- Episode no.: Season 2 Episode 5
- Directed by: Tim Van Patten
- Written by: Howard Korder
- Original air date: October 23, 2011
- Running time: 50 minutes

Guest appearances
- Dominic Chianese as Leander Cephas Whitlock; Charlie Cox as Owen Sleater; Christopher McDonald as Harry Daugherty; Richard Easton as Jackson Parkhurst; Robert Clohessy as Jim Neary; William Hill as George O'Neill; Heather Lind as Katy; Adam Mucci as Deputy Halloran; Kevin O'Rourke as Mayor Edward Bader; Victor Verhaeghe as Damien Fleming;

Episode chronology
| ← Previous "What Does the Bee Do?" | Next → "The Age of Reason" |

= Gimcrack & Bunkum =

"Gimcrack & Bunkum" is the fifth episode of the second season of the HBO television series Boardwalk Empire, and 17th episode overall. Originally aired on October 23, 2011, it was written by co-executive producer Howard Korder and directed by executive producer Tim Van Patten.

== Plot ==
Nucky makes a speech for a Memorial Day observance. He surprises Jimmy by inviting him to speak on stage, apparently to embarrass him, but Jimmy does an acceptable job.

Nucky courts the assistance of U.S. Attorney General Harry Daugherty in his election fraud case. He meets Thorogood, the DA for his case. Thorogood, Daugherty and Smith outline a scheme in which the case against Nucky will be dropped. Nucky wants a guarantee, but is not given one.

Richard Harrow flicks through his scrapbook before taking a trip into the woods. He prepares to commit suicide, but is interrupted by a stray dog. After meeting and talking with two hunters who convince him not to try to kill himself again, Richard returns to Atlantic City.

The Commodore's wealthy backers are upset at Jimmy for the destruction of Mickey's warehouse and demand to know how they will be paid the money that the Commodore owes them. One of them, Jackson Parkhurst, insults Jimmy during the meeting and hits him in the head with his cane. Jimmy storms out of the meeting and tells Eli he is done with the Commodore's backers. Jimmy is advised by Gillian to make an example of Parkhurst. In the middle of the night, as Parkhurst relaxes in his home, Jimmy and Richard break in and scalp him.

With cold feet after the Commodore's stroke and Jimmy's poor reaction to their meeting with their benefactors, Eli attempts to rejoin Nucky by informing him of the Commodore's situation.

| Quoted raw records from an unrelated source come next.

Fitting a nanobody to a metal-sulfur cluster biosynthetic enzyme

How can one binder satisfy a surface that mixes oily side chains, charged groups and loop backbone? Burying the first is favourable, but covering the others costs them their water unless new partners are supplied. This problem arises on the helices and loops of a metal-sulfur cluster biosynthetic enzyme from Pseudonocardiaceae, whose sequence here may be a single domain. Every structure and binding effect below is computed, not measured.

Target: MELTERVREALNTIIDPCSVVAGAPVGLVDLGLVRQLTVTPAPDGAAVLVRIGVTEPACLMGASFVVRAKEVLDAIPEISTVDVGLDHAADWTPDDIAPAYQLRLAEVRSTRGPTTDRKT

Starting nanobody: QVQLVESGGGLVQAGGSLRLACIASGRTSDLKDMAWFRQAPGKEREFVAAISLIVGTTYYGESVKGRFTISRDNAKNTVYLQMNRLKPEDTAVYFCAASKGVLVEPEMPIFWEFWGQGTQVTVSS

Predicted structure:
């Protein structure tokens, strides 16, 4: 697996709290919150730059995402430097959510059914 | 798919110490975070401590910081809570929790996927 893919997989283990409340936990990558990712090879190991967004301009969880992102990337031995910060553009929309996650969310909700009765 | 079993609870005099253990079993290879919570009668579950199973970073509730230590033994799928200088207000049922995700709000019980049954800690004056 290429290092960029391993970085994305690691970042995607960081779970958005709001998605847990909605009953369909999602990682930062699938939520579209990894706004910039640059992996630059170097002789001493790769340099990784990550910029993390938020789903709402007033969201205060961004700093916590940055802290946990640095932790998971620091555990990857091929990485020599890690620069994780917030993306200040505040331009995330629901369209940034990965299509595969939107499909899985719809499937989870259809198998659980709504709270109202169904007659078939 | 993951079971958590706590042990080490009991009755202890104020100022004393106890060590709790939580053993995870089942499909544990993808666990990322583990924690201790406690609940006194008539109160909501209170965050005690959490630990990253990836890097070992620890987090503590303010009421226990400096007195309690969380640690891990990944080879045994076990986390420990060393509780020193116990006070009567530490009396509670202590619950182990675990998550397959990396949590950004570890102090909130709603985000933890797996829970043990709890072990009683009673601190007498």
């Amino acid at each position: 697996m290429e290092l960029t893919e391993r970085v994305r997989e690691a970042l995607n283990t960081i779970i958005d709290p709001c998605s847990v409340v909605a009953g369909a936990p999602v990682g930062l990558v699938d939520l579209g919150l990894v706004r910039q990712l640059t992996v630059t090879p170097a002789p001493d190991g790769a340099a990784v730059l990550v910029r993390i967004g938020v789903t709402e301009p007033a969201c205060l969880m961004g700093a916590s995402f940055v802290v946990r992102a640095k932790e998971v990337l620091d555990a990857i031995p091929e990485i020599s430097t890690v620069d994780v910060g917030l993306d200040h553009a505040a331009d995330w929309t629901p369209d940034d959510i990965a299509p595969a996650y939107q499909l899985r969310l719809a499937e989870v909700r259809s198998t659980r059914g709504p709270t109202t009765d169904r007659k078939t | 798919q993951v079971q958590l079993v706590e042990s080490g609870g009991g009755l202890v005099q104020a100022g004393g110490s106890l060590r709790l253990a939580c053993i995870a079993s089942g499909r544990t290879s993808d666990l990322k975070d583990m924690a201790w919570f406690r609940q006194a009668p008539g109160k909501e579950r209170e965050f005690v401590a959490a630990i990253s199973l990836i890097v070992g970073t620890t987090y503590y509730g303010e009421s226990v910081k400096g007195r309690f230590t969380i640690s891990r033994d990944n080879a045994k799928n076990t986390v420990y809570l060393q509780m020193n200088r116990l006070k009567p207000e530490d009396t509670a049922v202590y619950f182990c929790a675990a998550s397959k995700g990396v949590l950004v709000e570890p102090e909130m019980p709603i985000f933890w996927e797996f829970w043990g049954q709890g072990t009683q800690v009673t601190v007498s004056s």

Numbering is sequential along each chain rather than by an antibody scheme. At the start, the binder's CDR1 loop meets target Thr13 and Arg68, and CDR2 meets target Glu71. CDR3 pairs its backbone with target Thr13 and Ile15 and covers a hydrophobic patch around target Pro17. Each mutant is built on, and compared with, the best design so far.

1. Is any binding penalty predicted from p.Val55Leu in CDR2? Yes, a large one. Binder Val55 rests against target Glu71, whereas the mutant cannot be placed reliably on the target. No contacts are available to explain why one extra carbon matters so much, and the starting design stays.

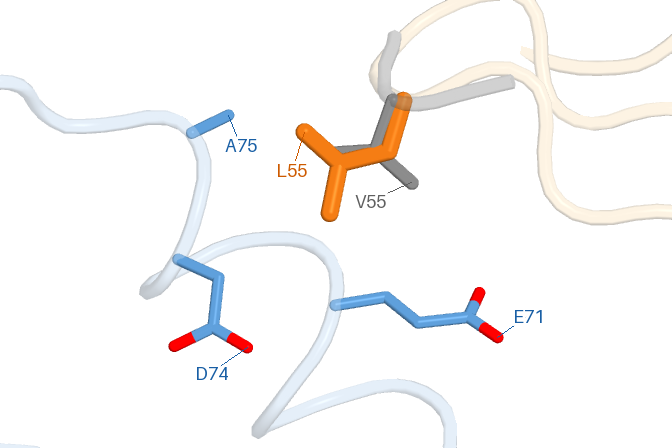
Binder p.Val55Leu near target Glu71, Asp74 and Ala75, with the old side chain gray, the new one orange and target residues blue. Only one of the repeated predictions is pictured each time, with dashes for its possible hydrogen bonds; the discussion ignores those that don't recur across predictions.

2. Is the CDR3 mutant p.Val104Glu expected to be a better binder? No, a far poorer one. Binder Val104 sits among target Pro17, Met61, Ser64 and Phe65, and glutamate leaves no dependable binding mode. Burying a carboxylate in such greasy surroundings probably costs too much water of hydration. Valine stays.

Nucky calls Eli a backstabber and refuses the apology. They proceed to have a violent fight in Nucky's house, which ends with Margaret holding Eli at gunpoint and kicking him out of the house.

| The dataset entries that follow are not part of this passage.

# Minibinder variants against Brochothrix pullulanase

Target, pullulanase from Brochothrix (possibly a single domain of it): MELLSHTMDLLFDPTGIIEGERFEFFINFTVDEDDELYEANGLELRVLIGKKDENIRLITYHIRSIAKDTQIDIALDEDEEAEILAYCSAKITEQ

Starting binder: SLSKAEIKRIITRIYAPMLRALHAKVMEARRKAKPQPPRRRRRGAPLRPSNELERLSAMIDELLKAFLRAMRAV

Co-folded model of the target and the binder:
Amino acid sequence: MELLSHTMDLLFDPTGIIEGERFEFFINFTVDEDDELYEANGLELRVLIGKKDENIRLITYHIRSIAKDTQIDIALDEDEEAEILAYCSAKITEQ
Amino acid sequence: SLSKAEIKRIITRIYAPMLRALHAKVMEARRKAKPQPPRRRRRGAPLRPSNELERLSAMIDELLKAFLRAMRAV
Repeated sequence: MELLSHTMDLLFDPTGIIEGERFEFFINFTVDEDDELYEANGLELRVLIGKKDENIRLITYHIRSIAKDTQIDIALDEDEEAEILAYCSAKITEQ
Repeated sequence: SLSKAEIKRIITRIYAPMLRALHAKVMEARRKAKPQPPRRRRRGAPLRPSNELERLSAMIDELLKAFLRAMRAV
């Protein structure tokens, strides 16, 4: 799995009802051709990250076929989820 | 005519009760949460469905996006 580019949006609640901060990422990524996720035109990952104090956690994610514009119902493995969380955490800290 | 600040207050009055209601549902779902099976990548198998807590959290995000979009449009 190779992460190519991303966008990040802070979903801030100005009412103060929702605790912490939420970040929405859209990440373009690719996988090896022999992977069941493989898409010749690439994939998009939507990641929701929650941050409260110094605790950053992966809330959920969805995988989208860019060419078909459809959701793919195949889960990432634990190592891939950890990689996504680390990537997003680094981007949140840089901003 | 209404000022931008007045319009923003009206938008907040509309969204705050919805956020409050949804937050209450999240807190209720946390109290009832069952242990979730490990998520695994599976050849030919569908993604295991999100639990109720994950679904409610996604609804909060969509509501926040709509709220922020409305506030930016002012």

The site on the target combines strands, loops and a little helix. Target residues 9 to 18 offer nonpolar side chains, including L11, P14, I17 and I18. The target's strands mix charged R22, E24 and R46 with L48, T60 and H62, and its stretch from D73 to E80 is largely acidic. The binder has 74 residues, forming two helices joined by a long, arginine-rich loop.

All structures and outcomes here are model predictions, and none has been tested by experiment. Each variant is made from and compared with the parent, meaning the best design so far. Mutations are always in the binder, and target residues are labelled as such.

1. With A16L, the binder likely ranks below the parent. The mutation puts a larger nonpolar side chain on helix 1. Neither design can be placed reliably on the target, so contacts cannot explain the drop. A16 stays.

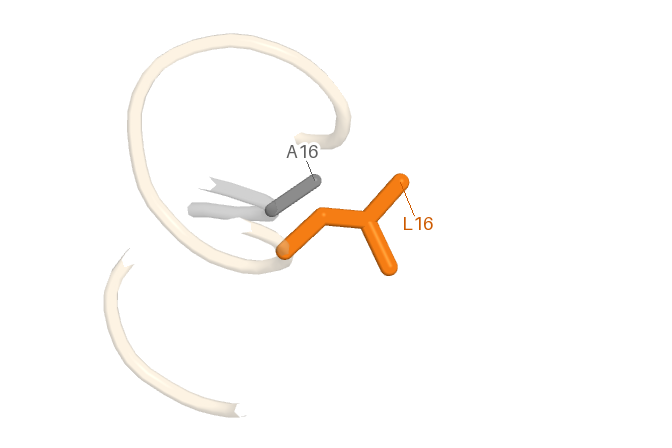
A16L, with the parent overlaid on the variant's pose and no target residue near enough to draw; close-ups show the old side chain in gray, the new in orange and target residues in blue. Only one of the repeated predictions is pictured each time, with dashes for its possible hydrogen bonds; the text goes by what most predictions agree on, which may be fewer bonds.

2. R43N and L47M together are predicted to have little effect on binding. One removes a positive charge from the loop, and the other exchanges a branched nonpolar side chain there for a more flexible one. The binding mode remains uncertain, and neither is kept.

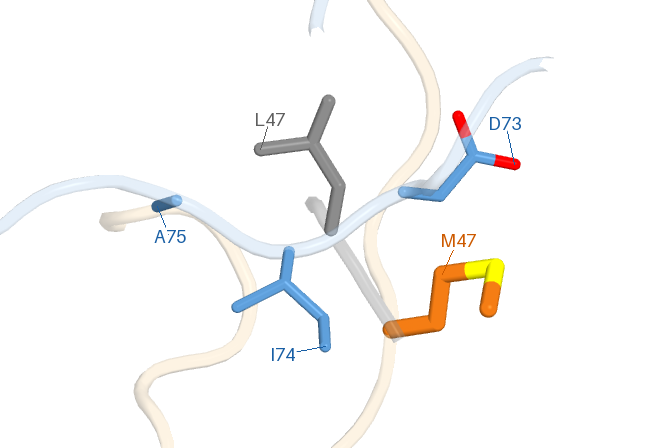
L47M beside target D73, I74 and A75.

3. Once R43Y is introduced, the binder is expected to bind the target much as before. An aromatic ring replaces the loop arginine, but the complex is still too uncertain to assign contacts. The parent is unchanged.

Later, Alderman George O'Neill confronts Eli at his home with the rumor of the Commodore's stroke. Eli tries ineffectually to lie about the Commodore's condition. O'Neill does not believe him and says that he wants out of their deal. This results in Eli suddenly and accidentally killing a flustered O'Neill as he tries to get him to stop talking, driving himself to near exhaustion while finishing him off. Eli digs a hole and dumps O'Neill's body into it.

== Title ==
Gimcrack is defined as "something showy but worthless". Bunkum is defined as "speechmaking designed for show or public applause."

== First appearances ==
- Brian Thompson: One of Eli and June's younger sons and William's younger brother.
- Charles Kenneth Thorogood: A Deputy US Attorney with family connections to Harry Daugherty who is assigned to Nucky's case alongside Solomon.

== Deaths ==
- George O'Neill: A former alderman for Nucky who is now working with the Commodore to bring him down and is beaten to death with a wrench by Eli in a heated moment.
- Jackson Parkhurst: A war profiteer and veteran of the Wagon Box Fight in Red Cloud's War who is also a financial backer for the Commodore and a member of his yacht club. He is at odds with Jimmy due to his clumsy leadership and is scalped to death by him and Richard Harrow for humiliating the former in a meeting.

== Reception ==
=== Critical reception ===
IGN gave the episode a score of 9 out of 10, saying that "Boardwalks best when it balances its jolts of violence with contemplative moments for its very complicated characters. "Gimcrack & Bunkum" is Boardwalk at its best."

=== Ratings ===
The episode was watched by 2.691 million viewers, and rose one tenth to a 1.1 adults 18-49 rating.